(Beginning of Excerpted records)
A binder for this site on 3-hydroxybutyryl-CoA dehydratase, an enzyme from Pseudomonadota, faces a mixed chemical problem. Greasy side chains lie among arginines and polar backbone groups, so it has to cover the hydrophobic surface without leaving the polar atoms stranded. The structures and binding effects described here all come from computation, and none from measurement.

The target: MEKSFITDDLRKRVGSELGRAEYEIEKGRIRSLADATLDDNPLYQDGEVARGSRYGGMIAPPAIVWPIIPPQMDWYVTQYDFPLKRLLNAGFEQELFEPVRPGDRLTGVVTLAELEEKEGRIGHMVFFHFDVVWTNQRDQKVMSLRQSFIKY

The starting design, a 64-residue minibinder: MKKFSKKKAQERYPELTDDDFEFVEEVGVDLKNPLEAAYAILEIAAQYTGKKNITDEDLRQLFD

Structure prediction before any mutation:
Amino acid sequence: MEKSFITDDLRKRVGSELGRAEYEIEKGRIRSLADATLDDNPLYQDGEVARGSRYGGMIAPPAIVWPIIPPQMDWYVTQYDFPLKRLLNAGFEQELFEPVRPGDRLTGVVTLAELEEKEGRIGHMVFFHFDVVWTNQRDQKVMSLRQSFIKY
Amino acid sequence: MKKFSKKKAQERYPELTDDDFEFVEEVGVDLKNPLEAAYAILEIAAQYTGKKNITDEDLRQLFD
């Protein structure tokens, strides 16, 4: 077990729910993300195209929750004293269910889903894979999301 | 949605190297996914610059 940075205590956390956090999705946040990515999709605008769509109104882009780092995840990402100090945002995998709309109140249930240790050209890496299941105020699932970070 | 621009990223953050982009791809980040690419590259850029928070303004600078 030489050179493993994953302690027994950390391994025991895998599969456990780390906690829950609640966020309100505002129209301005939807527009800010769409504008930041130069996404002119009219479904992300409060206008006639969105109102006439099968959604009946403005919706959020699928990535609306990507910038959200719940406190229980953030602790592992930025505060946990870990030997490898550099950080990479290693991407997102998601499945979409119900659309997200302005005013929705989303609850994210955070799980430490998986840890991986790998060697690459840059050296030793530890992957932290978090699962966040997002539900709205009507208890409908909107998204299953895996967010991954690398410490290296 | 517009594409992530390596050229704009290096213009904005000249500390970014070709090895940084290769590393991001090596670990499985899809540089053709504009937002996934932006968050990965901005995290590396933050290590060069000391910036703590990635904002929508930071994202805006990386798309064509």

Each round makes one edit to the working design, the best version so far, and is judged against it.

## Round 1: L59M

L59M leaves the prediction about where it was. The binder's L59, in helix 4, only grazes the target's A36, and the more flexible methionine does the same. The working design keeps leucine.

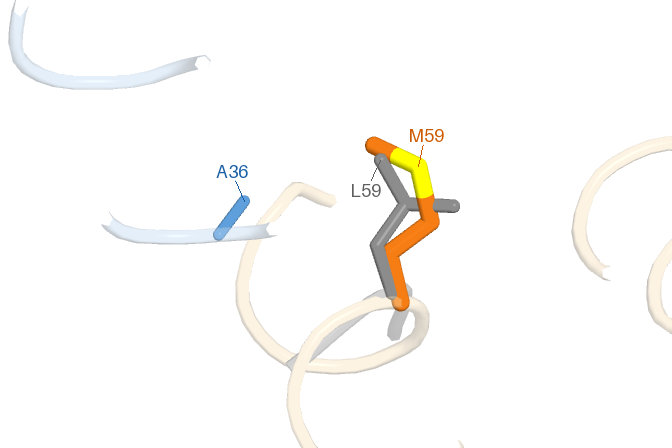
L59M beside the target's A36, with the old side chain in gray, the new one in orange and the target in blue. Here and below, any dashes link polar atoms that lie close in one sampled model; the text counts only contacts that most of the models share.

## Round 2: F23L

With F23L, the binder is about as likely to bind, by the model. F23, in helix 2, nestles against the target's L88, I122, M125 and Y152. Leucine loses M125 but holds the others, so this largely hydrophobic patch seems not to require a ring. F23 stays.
(End of Excerpted records)
Output every entry exactly. Pictures stay out.

A binder for this site on 3-hydroxybutyryl-CoA dehydratase, an enzyme from Pseudomonadota, faces a mixed chemical problem. Greasy side chains lie among arginines and polar backbone groups, so it has to cover the hydrophobic surface without leaving the polar atoms stranded. The structures and binding effects described here all come from computation, and none from measurement.

The target: MEKSFITDDLRKRVGSELGRAEYEIEKGRIRSLADATLDDNPLYQDGEVARGSRYGGMIAPPAIVWPIIPPQMDWYVTQYDFPLKRLLNAGFEQELFEPVRPGDRLTGVVTLAELEEKEGRIGHMVFFHFDVVWTNQRDQKVMSLRQSFIKY

The starting design, a 64-residue minibinder: MKKFSKKKAQERYPELTDDDFEFVEEVGVDLKNPLEAAYAILEIAAQYTGKKNITDEDLRQLFD

Structure prediction before any mutation:
Amino acid sequence: MEKSFITDDLRKRVGSELGRAEYEIEKGRIRSLADATLDDNPLYQDGEVARGSRYGGMIAPPAIVWPIIPPQMDWYVTQYDFPLKRLLNAGFEQELFEPVRPGDRLTGVVTLAELEEKEGRIGHMVFFHFDVVWTNQRDQKVMSLRQSFIKY
Amino acid sequence: MKKFSKKKAQERYPELTDDDFEFVEEVGVDLKNPLEAAYAILEIAAQYTGKKNITDEDLRQLFD
């Protein structure tokens, strides 16, 4: 077990729910993300195209929750004293269910889903894979999301 | 949605190297996914610059 940075205590956390956090999705946040990515999709605008769509109104882009780092995840990402100090945002995998709309109140249930240790050209890496299941105020699932970070 | 621009990223953050982009791809980040690419590259850029928070303004600078 030489050179493993994953302690027994950390391994025991895998599969456990780390906690829950609640966020309100505002129209301005939807527009800010769409504008930041130069996404002119009219479904992300409060206008006639969105109102006439099968959604009946403005919706959020699928990535609306990507910038959200719940406190229980953030602790592992930025505060946990870990030997490898550099950080990479290693991407997102998601499945979409119900659309997200302005005013929705989303609850994210955070799980430490998986840890991986790998060697690459840059050296030793530890992957932290978090699962966040997002539900709205009507208890409908909107998204299953895996967010991954690398410490290296 | 517009594409992530390596050229704009290096213009904005000249500390970014070709090895940084290769590393991001090596670990499985899809540089053709504009937002996934932006968050990965901005995290590396933050290590060069000391910036703590990635904002929508930071994202805006990386798309064509």

Each round makes one edit to the working design, the best version so far, and is judged against it.

## Round 1: L59M

L59M leaves the prediction about where it was. The binder's L59, in helix 4, only grazes the target's A36, and the more flexible methionine does the same. The working design keeps leucine.

L59M beside the target's A36, with the old side chain in gray, the new one in orange and the target in blue. Here and below, any dashes link polar atoms that lie close in one sampled model; the text counts only contacts that most of the models share.

## Round 2: F23L

With F23L, the binder is about as likely to bind, by the model. F23, in helix 2, nestles against the target's L88, I122, M125 and Y152. Leucine loses M125 but holds the others, so this largely hydrophobic patch seems not to require a ring. F23 stays.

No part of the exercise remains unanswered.